No doubt, MCOs are less restrictive than at one time. Paul Ginsburg, head of the Center for Studying Health System Change, told a Robert Wood Johnson Foundation conference on the future of managed care that health plans have accommodated physicians' and members' concerns — but perhaps at a long-term cost of inability to control utilization.
This has led to talk that plans eventually will decide the frustration isn't worth it and delegate cost-benefit trade-offs to consumers. But HMO executives present said that for all the talk of defined contribution, such a shift is unlikely soon.
Aetna's CEO, John Rowe, M.D., predicted that if the economy continues to soften, employers will migrate back to more tightly controlled plans.

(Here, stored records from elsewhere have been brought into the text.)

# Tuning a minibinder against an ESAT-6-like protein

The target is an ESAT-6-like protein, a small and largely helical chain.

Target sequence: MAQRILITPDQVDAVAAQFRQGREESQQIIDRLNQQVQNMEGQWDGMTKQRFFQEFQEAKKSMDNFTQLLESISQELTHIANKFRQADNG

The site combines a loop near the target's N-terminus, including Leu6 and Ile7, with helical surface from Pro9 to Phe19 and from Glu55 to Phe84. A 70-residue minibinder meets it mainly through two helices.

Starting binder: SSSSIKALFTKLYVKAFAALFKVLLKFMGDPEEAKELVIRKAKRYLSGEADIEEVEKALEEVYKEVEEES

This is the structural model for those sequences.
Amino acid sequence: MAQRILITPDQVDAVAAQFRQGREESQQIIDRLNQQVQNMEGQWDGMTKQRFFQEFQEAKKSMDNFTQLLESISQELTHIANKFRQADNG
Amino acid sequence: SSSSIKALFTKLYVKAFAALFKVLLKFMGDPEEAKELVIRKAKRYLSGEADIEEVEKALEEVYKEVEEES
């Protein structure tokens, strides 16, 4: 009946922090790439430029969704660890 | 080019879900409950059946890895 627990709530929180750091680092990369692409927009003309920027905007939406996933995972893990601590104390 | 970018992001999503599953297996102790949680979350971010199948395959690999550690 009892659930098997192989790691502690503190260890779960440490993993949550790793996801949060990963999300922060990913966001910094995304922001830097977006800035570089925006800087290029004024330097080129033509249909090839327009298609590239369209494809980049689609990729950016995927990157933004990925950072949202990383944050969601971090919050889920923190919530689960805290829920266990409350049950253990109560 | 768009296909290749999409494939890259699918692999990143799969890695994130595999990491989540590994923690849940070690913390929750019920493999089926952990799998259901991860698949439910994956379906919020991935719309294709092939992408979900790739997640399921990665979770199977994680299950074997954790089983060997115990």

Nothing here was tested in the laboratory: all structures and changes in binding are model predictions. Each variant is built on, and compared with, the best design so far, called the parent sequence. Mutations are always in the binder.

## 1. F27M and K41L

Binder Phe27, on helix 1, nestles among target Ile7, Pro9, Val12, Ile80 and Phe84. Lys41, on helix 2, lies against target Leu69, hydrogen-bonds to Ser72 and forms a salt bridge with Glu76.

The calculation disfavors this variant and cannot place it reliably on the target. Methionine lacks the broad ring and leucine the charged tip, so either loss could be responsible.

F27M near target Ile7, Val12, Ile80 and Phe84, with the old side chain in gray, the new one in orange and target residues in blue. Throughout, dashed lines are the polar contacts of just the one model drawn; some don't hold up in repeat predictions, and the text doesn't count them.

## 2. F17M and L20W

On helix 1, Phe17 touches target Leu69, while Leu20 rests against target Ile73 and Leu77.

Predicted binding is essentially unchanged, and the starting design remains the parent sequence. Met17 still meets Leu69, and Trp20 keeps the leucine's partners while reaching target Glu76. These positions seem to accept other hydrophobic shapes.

At the same conference, University of California researchers presented evidence that MCOs provide the same quality of care as fee-for-service medicine. Their assessment was based on an analysis of more than 70 quality-of-care studies.
One hundred eighty degrees from these perspectives, a University of California–Berkeley economics professor predicted managed care's end in a Journal of the American Medical Association essay published the same week of the RWJ conference.
James Robinson, Ph.D., predicted that a "culture of consumerism" would replace employers, doctors, and insurers as the primary decision makers in health care. He labeled managed care an "experiment [that was] an economic success but a political failure," observing that managed care's failure to explain how it tries to "navigate tensions between limited resources and unlimited expectations" is its fundamental flaw.